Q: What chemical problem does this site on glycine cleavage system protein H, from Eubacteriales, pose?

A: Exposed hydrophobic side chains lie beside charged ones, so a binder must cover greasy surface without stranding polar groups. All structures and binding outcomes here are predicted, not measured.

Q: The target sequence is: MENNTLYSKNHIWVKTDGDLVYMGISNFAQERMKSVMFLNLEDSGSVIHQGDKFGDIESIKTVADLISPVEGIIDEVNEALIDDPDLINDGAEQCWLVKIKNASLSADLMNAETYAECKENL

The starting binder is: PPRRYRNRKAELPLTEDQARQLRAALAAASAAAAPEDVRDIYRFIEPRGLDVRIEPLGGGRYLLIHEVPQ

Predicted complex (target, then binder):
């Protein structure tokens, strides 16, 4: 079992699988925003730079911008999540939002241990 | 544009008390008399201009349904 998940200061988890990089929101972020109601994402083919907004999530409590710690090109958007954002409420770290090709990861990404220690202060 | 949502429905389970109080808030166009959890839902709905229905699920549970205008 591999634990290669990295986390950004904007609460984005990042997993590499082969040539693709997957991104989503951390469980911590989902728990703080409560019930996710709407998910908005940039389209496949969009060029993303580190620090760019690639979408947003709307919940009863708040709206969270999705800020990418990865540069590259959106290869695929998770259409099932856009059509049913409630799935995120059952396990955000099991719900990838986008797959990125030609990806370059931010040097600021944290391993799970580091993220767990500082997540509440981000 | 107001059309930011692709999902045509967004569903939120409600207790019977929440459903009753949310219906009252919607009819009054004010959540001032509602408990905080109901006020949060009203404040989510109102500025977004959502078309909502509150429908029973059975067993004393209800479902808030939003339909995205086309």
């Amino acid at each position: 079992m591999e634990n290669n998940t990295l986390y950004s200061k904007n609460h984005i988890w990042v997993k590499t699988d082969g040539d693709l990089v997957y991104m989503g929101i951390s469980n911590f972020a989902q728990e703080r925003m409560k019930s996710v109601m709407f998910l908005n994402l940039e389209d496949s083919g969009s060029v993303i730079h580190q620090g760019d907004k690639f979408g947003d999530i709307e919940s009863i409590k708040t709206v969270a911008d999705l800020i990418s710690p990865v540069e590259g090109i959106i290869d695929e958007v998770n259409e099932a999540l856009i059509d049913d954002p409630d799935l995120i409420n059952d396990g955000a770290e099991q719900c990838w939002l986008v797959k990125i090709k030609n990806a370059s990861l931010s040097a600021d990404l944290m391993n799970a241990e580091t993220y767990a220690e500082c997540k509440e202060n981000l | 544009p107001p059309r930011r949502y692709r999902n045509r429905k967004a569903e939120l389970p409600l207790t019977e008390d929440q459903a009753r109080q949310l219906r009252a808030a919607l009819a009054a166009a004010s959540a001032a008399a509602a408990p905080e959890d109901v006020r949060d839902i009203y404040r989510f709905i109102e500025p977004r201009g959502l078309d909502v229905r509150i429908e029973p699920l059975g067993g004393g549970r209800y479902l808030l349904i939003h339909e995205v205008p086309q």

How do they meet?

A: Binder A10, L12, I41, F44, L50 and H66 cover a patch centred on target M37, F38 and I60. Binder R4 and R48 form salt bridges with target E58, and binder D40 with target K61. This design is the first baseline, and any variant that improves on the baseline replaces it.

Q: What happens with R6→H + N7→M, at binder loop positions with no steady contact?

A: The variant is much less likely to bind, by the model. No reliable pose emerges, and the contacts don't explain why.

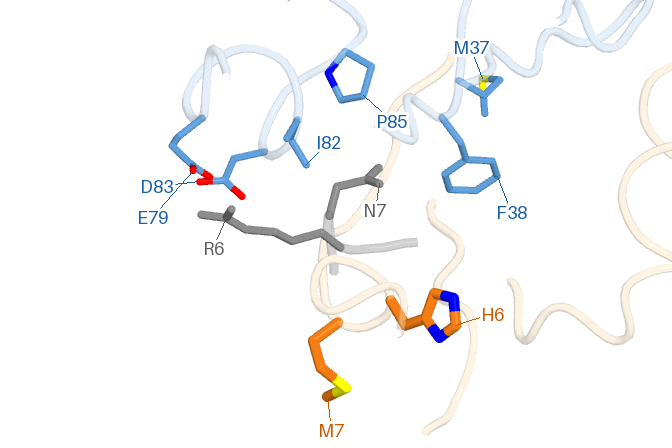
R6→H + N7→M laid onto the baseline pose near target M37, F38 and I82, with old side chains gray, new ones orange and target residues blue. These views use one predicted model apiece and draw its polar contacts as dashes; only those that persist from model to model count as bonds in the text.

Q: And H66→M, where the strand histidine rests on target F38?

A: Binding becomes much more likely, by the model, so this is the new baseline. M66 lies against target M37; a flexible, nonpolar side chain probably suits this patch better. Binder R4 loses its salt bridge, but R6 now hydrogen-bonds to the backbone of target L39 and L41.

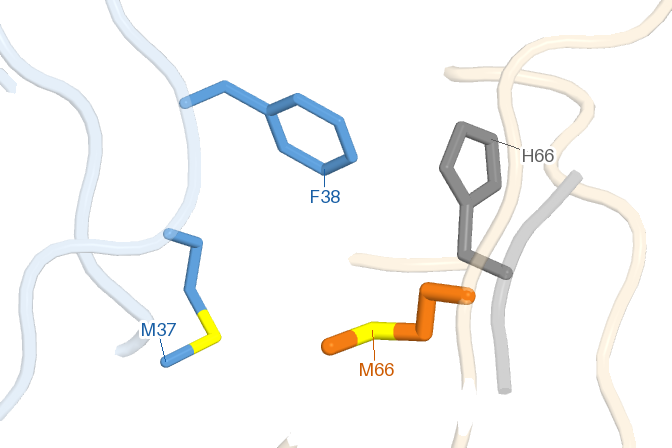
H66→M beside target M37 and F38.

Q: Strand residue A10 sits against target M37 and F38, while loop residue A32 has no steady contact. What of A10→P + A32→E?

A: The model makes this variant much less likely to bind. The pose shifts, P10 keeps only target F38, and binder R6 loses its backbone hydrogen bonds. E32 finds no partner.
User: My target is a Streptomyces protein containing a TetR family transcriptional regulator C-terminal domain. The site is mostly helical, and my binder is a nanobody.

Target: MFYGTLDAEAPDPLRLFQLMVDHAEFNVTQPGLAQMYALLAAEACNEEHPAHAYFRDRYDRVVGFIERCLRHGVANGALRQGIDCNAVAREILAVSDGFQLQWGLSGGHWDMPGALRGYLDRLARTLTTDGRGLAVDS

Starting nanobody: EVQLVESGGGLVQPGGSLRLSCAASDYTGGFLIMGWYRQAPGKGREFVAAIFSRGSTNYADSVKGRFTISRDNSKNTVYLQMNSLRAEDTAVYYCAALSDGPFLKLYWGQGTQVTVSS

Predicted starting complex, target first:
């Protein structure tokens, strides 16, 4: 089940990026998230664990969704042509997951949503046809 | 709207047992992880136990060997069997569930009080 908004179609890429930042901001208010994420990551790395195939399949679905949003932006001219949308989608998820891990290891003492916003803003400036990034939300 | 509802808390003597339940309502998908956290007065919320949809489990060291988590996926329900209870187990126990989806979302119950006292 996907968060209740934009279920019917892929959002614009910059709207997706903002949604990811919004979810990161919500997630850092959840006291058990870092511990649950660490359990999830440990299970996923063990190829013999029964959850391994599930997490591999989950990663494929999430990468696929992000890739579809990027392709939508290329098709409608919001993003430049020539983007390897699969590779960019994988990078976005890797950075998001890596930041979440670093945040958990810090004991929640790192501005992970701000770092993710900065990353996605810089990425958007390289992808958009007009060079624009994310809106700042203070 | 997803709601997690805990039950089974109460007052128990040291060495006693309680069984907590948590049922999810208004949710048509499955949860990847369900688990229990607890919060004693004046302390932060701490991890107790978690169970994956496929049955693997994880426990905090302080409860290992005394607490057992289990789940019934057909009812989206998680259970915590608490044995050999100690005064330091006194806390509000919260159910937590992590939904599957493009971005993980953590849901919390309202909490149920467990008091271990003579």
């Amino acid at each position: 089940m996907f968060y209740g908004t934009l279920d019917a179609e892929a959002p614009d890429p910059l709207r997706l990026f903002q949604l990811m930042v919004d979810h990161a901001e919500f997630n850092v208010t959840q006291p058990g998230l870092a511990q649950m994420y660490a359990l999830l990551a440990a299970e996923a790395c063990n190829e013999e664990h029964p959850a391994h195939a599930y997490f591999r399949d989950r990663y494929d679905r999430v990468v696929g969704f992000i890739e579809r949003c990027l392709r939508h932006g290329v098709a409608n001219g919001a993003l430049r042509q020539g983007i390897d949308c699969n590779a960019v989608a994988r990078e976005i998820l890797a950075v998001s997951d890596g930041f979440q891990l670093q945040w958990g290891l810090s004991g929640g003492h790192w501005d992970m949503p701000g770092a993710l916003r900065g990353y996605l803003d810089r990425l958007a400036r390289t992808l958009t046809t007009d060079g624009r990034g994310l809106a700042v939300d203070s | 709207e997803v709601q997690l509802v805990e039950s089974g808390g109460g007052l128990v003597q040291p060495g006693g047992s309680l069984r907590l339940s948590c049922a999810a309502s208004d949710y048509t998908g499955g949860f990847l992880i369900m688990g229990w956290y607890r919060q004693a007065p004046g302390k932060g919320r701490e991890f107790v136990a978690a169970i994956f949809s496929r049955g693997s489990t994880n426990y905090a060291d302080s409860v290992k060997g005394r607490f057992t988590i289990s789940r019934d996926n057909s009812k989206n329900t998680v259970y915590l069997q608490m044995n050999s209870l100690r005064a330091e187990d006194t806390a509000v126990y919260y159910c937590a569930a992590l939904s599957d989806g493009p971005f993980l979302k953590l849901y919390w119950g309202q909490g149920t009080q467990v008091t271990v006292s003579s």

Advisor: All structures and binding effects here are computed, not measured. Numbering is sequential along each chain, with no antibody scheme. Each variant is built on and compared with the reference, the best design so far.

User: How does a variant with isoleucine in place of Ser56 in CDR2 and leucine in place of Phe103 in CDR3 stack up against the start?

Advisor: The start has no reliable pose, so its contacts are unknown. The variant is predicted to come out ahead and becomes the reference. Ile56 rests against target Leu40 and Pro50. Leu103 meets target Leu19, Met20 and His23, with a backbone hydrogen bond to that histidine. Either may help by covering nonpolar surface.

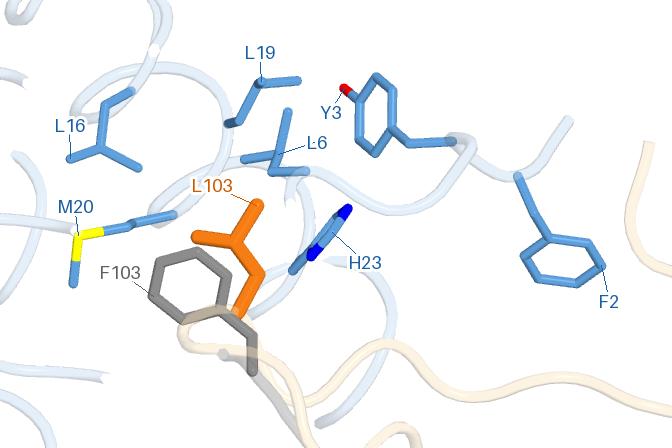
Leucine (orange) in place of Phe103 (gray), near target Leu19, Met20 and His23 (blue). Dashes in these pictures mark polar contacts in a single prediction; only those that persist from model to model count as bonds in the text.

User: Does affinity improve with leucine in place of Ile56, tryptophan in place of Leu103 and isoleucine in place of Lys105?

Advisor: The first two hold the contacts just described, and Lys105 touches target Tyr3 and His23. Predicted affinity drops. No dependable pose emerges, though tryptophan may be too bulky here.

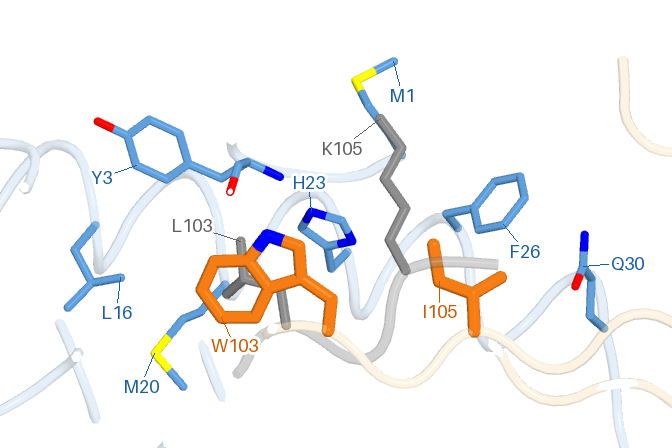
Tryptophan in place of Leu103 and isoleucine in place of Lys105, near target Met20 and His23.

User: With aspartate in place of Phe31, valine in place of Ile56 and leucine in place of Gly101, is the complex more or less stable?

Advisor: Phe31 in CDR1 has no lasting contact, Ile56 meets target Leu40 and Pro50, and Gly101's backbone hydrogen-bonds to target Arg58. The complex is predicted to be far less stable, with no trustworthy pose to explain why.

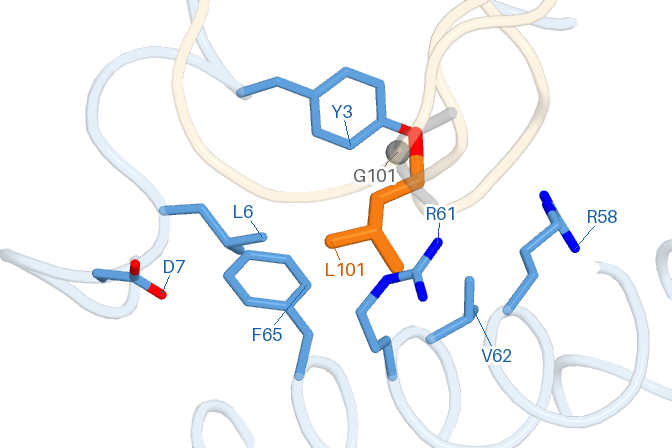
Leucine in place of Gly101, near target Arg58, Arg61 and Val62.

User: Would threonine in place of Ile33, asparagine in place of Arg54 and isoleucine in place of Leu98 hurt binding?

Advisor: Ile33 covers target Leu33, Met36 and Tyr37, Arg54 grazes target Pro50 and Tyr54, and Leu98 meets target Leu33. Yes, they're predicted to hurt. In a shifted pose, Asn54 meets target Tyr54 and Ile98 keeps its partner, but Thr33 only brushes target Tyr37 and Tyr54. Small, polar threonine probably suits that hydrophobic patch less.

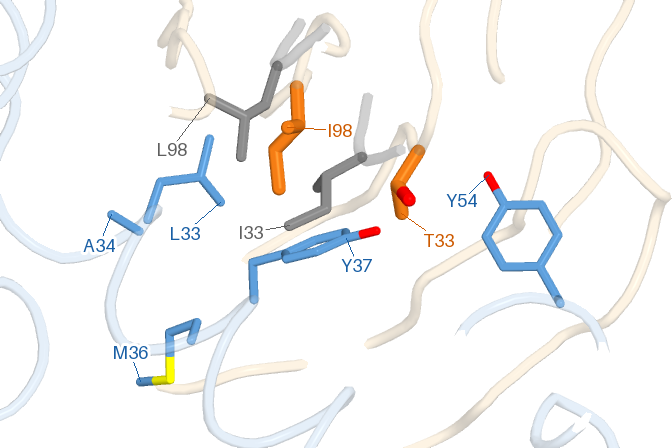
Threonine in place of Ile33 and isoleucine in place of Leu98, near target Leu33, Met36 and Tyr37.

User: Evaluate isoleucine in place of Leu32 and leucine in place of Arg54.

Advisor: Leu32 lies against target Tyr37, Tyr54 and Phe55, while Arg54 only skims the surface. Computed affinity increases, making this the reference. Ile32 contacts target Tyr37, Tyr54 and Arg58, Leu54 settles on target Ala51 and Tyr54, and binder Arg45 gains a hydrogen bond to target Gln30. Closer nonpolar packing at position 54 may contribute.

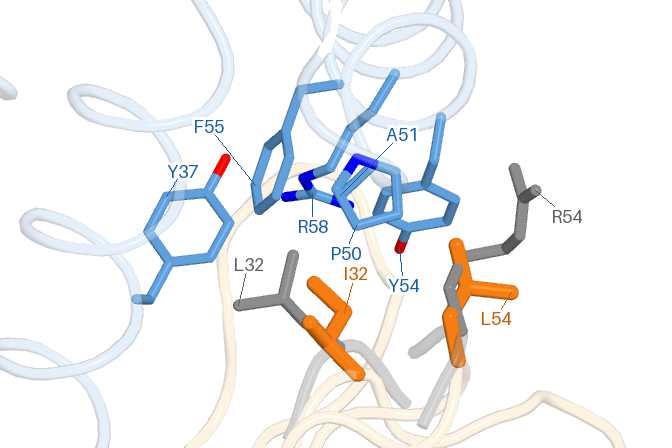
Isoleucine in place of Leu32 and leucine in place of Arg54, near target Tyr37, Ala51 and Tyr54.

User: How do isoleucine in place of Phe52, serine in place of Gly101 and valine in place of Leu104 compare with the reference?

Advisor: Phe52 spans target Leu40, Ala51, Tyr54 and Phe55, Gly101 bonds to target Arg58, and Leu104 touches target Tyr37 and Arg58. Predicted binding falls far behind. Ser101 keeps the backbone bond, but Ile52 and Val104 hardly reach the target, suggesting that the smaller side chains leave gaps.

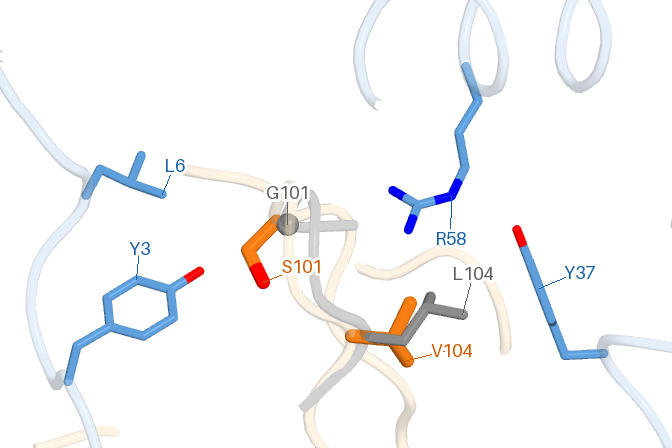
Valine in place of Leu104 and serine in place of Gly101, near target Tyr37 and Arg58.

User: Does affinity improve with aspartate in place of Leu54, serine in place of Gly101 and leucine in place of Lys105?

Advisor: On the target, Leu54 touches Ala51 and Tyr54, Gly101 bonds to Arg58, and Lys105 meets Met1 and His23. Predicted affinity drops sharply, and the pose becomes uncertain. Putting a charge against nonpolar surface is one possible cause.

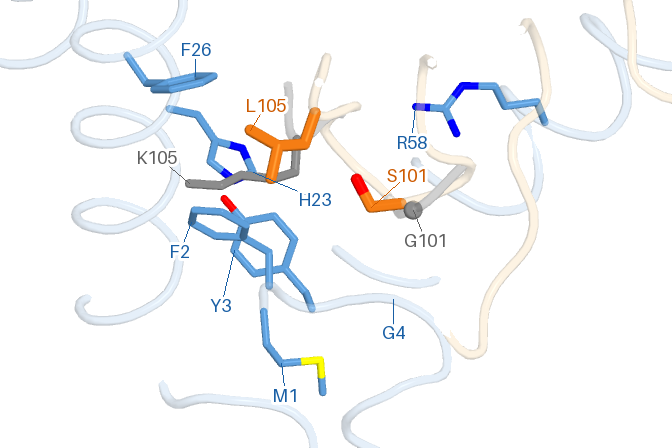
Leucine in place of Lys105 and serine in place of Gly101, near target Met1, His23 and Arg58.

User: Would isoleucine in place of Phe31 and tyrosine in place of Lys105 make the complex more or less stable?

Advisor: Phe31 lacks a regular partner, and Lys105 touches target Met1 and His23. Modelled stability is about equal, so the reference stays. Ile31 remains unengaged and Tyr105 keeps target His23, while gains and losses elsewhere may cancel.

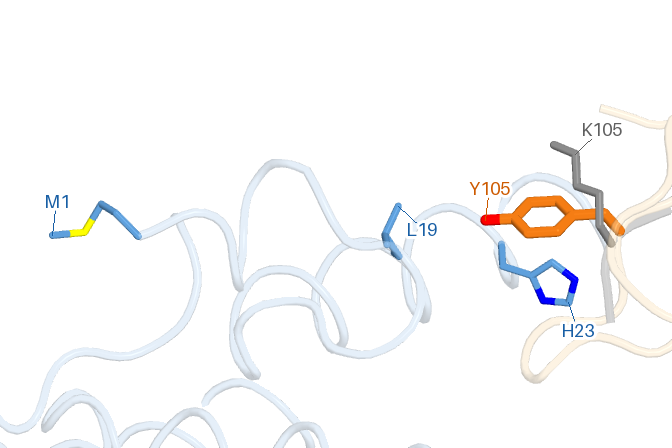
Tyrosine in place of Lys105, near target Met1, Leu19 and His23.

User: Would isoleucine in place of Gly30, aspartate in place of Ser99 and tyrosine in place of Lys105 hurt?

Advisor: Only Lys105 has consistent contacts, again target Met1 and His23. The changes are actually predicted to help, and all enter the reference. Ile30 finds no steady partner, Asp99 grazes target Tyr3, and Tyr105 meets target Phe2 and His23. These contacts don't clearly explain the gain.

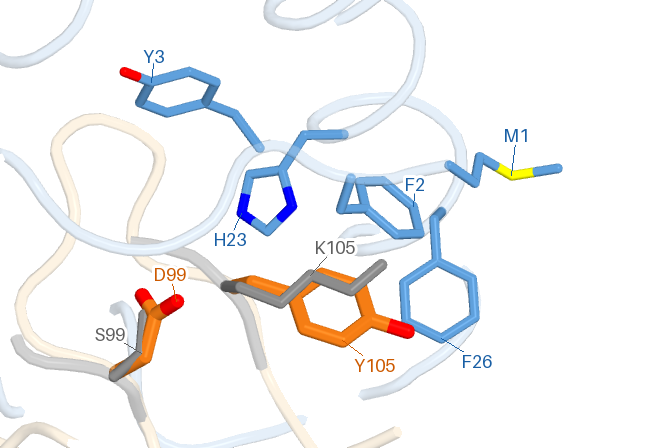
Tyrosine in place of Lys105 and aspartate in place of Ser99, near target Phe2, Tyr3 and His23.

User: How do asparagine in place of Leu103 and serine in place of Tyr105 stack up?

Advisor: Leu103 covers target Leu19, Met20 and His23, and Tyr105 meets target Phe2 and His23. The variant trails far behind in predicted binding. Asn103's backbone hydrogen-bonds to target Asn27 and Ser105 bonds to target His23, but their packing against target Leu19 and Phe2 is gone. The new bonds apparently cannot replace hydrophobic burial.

------------------------------------------------

» Requirement: Starting at the line containing "User: Does affinity improve with leucine" and stopping at the line containing "User: With aspartate", output every line above exactly, both ends included, with pictures omitted.

» Exercise answer:
User: Does affinity improve with leucine in place of Ile56, tryptophan in place of Leu103 and isoleucine in place of Lys105?

Advisor: The first two hold the contacts just described, and Lys105 touches target Tyr3 and His23. Predicted affinity drops. No dependable pose emerges, though tryptophan may be too bulky here.

Tryptophan in place of Leu103 and isoleucine in place of Lys105, near target Met20 and His23.

User: With aspartate in place of Phe31, valine in place of Ile56 and leucine in place of Gly101, is the complex more or less stable?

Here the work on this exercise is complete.